The diary frequently comments on Mabry’s grief over the death of two of his brothers, particularly that of Stephen Tompkins Mabry (1819-1843). Entries added after ca. September 1844 discuss his brother’s passing and continue for several years after on the anniversary of his death. Mabry first wrote of his brother’s death in one of his 1842 school notebooks, which includes the poem “Death of my Brother,” along with a discussion of his brother’s medical care during the final weeks of his life.
Persons mentioned from the Union area include Capt. J. Moffett, William Richardson, James Stackburn, Allen Shields, Frank Tompkins, James Blackbrown, and others, including Mabry’s cousin, the Rev. George Washington Brooks (b. 1812), a Baptist minister and one of the founders of Furman University. The diary includes undated entries listing Mabry’s books, medical equipment, and medicines in stock.

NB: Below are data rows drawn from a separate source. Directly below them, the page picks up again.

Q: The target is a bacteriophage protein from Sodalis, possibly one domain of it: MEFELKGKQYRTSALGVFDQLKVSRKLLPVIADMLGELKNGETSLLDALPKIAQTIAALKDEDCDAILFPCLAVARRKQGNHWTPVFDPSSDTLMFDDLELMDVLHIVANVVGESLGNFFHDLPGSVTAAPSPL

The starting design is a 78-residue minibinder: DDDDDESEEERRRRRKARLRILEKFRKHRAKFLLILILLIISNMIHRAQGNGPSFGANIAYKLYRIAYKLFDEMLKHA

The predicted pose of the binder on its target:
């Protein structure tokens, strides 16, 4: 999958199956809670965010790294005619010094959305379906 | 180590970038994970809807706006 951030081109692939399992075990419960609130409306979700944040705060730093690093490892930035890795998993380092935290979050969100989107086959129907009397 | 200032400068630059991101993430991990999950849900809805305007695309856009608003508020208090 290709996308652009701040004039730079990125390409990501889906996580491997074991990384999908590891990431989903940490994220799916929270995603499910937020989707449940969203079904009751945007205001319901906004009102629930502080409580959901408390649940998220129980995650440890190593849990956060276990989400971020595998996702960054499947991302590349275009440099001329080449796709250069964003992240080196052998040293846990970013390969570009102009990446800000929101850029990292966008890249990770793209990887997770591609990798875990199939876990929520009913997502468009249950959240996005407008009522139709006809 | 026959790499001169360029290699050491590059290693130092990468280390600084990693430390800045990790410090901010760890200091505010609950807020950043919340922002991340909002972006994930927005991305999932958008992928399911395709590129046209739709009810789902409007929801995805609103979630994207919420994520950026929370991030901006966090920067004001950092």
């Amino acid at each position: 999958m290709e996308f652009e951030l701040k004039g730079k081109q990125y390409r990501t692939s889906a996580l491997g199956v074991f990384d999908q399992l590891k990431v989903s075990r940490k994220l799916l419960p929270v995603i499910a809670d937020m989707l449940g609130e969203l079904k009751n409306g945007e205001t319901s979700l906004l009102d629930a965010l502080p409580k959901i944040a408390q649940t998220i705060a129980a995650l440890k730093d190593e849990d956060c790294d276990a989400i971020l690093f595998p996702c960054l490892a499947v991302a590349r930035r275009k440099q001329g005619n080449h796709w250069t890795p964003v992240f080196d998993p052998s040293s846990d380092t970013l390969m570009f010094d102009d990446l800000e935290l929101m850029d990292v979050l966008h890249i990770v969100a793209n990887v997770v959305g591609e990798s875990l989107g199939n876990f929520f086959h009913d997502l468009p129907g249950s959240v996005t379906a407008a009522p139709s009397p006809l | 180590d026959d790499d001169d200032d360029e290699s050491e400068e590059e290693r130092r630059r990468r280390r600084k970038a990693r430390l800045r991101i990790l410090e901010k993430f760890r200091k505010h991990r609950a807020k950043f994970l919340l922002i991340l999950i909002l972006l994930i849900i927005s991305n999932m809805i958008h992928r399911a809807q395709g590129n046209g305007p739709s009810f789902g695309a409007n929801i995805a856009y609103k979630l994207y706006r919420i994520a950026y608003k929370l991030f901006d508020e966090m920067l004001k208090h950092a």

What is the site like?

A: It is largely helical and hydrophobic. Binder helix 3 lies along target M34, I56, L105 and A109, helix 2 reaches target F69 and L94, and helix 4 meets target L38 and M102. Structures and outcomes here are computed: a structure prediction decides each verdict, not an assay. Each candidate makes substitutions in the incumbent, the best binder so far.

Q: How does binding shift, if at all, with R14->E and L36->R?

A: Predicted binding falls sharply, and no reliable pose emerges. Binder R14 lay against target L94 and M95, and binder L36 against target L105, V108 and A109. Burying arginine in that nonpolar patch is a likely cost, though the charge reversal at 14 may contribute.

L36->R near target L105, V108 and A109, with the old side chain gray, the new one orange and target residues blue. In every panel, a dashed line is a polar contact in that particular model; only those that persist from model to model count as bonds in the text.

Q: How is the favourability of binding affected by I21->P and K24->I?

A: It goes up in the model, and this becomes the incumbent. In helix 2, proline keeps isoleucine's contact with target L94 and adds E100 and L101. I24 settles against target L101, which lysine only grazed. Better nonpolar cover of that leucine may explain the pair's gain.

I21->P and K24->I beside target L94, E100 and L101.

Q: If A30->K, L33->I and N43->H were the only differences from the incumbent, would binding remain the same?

Five pocket diaries, 1855-1898, constitute an additional record of activities through brief entries. The first, 1 January - 23 December 1855, 1856, 1857, continues Mabry’s record of patients treated. Entries that begin on 20 April 1857 describe a trip from Abbeville Court House through the mountains of northern Georgia. They depict the scenery, list miles traveled, and record expenses of accommodations while passing through Franklin and Habersham counties, crossing the Chattahoochee River, and journeying through the mountains to “Gilmour” [Gilmer] County in northern Georgia.
Two later pocket volumes, 1 January - 31 December 1868 and 1 January - 24 September 1869, continue the record of Mabry’s activities in Abbeville and discuss life during Reconstruction, including weather conditions and house calls. Two other pocket diaries consist of a volume, 1883-1884, 1891, 1897-1898, including medical notes and entries recorded over several weeks, 18 August - 14 September 1897, written in nineteenth-century shorthand, and an 1887 address book.
The collection includes four photographs—a sixth-plate ambrotype of Dr. Matthias Washington Mabry; a ninth-plate daguerreotype of Mary B. Farr Mabry; a ninth-plate daguerreotype in a union case by Littlefield, Parsons, and Co. of Amanda Katherine Farr Mabry; and a sixth-plate ambrotype of Amanda Katherine Mabry holding a baby.